Google Grants“AI, like most other useful technologies, can be used for malicious purposes,” Google said in a report on using the technology for digital security released ahead of the conference. “A system that can find vulnerabilities for defenders to fix, can also find vulnerabilities for attackers to exploit.”

Google also announced $10 million in grants for Ukrainian startups during the conference. Kent Walker, Alphabet’s president of global affairs, told Bloomberg that the financial support is aimed at creating a critical mass of entrepreneurs and encouraging foreign investment in Ukraine.

“There’s business opportunity there and it’s part of the larger effort of companies and democracies to work together to support the rule of law,” Walker said. “Part of that is helping democracies succeed.”

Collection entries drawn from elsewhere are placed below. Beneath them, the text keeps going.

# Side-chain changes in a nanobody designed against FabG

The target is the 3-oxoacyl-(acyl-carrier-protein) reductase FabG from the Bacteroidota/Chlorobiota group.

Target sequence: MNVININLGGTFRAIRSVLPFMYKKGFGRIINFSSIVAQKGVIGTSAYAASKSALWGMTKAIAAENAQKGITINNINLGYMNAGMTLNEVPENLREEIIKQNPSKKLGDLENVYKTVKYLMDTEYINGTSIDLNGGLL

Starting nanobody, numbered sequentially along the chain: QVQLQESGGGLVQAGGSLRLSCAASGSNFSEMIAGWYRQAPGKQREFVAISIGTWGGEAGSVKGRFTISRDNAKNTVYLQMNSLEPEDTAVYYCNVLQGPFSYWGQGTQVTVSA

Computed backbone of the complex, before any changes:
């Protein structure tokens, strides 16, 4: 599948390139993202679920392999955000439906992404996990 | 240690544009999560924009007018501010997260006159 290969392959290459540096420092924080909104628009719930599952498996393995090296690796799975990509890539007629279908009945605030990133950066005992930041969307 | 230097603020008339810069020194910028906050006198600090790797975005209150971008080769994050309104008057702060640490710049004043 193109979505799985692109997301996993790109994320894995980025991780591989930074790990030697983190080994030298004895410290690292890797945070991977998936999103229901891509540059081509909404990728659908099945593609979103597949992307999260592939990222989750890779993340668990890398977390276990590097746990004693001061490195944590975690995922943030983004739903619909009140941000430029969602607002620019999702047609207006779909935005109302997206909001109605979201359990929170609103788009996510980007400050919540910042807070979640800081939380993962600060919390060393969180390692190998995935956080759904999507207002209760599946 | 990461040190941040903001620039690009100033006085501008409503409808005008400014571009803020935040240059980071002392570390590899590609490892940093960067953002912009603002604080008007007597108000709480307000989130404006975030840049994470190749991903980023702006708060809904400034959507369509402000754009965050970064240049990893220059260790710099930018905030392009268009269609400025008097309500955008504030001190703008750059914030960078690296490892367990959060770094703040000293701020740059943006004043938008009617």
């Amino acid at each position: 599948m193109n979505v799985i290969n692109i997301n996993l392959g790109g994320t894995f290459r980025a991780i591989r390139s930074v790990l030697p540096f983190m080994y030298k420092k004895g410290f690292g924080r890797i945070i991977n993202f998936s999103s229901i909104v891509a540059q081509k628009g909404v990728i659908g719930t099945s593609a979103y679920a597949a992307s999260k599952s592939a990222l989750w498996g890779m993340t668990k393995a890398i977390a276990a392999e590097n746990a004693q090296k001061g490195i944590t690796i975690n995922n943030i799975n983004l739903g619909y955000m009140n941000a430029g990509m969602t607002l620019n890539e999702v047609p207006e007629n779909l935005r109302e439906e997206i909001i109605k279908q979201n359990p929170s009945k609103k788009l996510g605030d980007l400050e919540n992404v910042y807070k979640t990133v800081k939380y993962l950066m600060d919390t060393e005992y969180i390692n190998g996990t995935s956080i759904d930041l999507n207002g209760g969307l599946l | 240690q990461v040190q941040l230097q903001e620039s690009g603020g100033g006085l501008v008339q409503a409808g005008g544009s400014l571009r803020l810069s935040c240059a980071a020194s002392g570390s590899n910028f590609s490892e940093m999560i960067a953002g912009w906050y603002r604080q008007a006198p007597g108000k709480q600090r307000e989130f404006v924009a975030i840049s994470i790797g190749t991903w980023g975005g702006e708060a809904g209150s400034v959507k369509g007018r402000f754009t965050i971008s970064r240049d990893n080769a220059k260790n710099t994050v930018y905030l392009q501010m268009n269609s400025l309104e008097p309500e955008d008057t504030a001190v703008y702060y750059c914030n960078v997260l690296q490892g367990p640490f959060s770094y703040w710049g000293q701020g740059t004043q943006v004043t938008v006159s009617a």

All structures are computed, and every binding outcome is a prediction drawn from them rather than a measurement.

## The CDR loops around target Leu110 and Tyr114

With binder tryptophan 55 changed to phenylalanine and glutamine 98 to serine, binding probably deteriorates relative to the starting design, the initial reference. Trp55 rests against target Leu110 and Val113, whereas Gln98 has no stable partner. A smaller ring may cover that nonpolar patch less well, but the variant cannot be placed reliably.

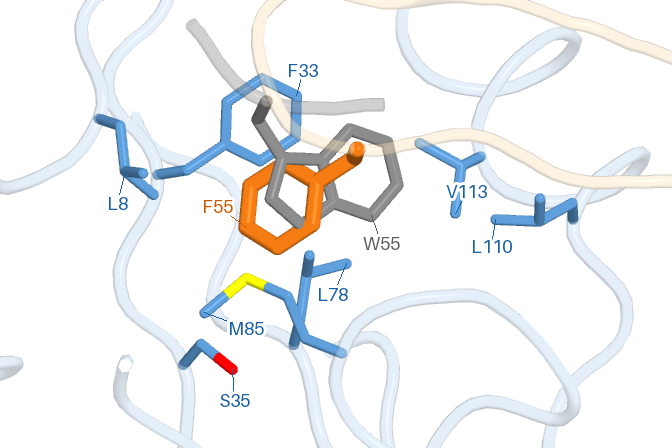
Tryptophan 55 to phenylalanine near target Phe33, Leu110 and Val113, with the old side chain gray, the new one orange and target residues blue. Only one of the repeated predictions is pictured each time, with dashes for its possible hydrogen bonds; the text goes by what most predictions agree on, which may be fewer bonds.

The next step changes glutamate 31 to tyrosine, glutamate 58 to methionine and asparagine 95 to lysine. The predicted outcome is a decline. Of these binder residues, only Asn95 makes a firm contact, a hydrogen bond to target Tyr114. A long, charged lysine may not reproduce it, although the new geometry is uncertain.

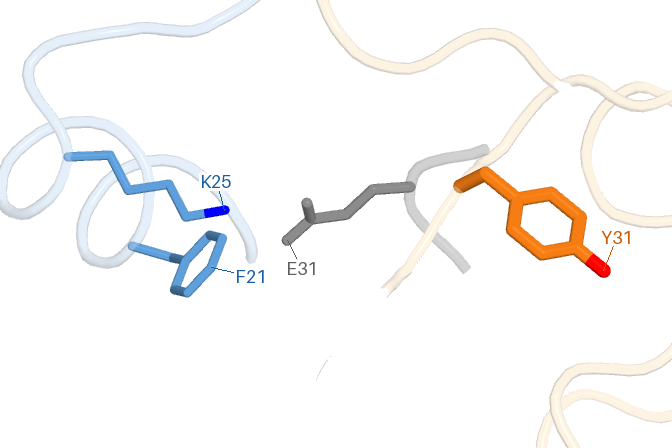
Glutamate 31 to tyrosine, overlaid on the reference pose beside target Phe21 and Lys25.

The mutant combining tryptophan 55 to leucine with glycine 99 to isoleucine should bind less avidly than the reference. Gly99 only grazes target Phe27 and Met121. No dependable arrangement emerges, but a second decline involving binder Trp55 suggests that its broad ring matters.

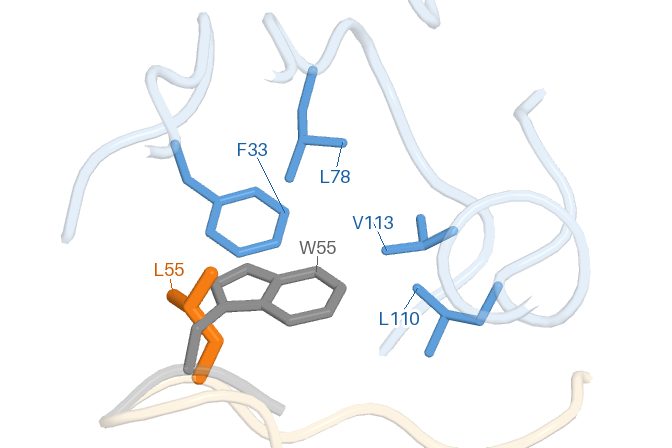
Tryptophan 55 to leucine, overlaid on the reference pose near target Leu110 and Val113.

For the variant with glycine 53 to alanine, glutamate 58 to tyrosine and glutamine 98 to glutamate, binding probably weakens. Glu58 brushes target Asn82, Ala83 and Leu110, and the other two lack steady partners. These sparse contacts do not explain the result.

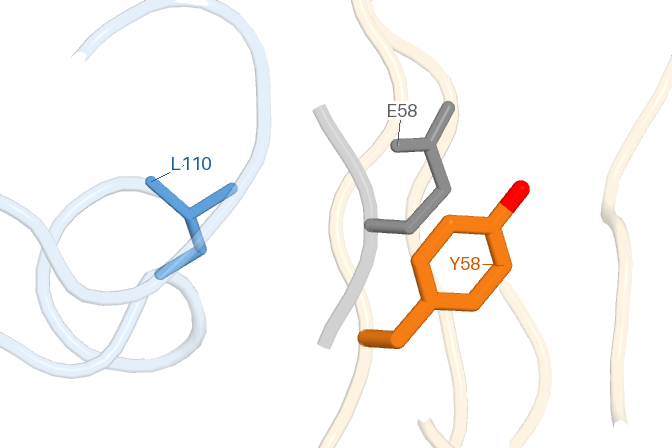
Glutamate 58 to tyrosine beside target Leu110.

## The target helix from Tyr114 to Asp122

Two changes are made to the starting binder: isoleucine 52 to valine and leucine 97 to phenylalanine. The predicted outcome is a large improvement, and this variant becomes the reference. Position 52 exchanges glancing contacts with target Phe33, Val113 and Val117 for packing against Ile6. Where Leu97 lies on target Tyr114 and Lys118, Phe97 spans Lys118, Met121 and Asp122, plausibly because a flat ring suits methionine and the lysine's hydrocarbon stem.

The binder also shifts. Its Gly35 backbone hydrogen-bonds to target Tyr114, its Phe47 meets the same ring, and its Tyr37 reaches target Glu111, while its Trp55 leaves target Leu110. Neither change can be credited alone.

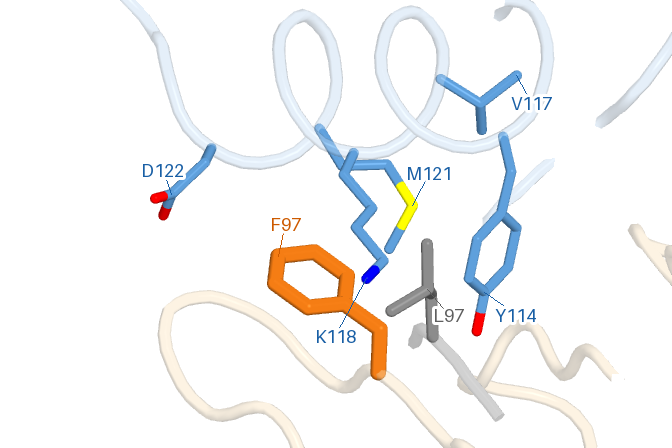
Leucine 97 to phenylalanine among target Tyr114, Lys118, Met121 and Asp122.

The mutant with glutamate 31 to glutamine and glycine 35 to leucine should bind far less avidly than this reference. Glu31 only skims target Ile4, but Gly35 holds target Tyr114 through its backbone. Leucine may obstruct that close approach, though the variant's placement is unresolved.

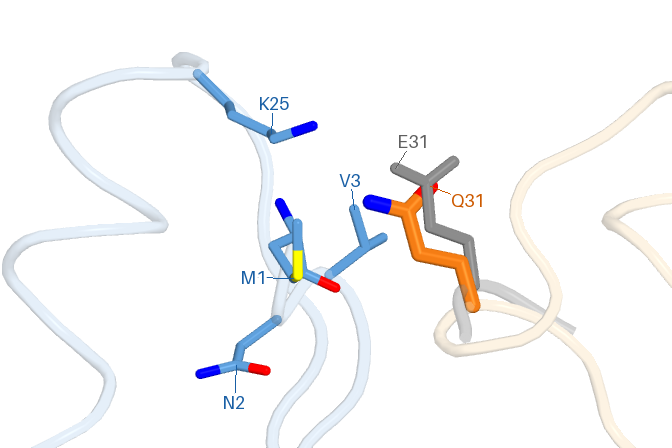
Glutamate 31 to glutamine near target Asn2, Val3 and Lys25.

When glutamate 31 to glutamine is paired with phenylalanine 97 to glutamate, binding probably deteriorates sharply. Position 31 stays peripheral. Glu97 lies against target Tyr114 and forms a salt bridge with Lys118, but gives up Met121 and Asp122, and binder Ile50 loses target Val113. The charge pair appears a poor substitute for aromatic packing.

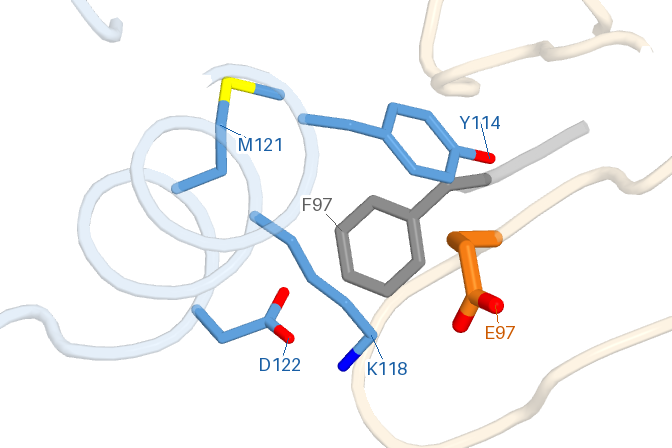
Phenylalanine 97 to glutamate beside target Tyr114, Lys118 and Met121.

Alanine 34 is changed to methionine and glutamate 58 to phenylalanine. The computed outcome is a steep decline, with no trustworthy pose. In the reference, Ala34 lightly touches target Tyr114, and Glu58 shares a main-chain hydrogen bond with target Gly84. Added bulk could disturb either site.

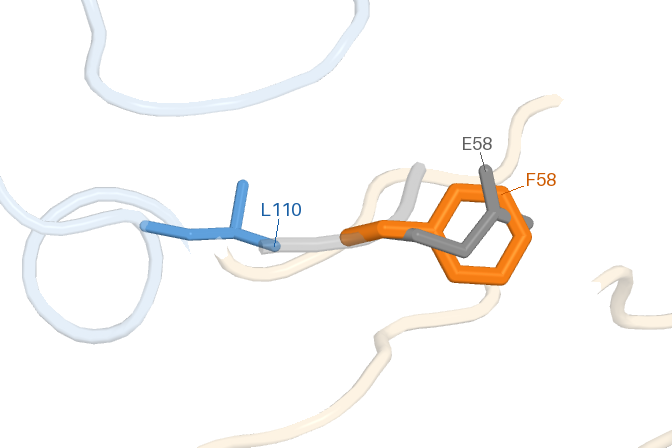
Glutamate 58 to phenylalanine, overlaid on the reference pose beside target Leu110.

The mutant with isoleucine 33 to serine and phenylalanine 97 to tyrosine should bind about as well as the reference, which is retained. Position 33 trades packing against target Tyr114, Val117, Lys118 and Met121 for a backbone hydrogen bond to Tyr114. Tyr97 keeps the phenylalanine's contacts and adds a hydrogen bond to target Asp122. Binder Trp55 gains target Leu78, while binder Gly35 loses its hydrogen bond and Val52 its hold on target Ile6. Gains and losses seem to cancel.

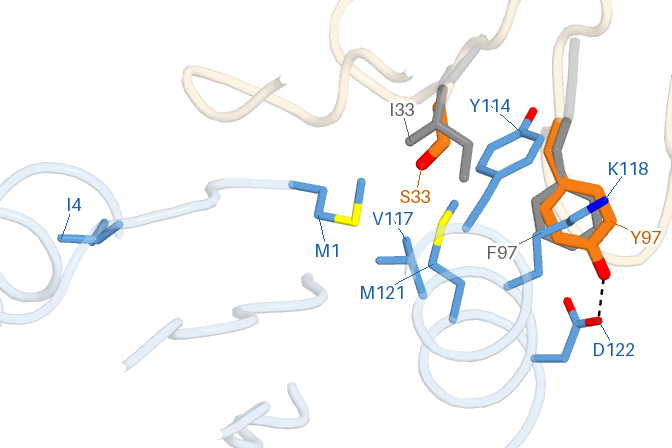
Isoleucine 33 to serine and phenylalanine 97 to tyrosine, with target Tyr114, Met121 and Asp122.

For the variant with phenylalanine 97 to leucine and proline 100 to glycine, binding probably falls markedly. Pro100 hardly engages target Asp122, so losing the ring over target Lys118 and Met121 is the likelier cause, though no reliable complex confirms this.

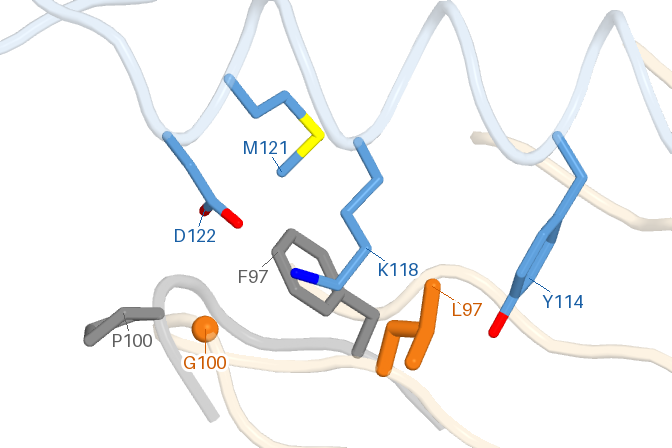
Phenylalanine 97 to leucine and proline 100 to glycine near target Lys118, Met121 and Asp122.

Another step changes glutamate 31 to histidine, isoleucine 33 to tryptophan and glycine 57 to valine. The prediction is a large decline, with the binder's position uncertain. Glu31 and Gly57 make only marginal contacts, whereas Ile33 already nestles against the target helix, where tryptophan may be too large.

In a year where countries representing more than half the world’s population will hold presidential, local and legislative elections, voting integrity and the way that AI can manipulate voters were a key focus. Big Tech companies and AI developers, including OpenAI and Stability AI, announced an agreement to combat the spread of deepfake content during elections.

“Once you’ve been fooled by a deepfake, you’re no longer going to believe anything that you see and hear online,” said Dana Rao, general counsel at Adobe Inc. “Once you doubt everything you see, that’s a real danger to democracy.”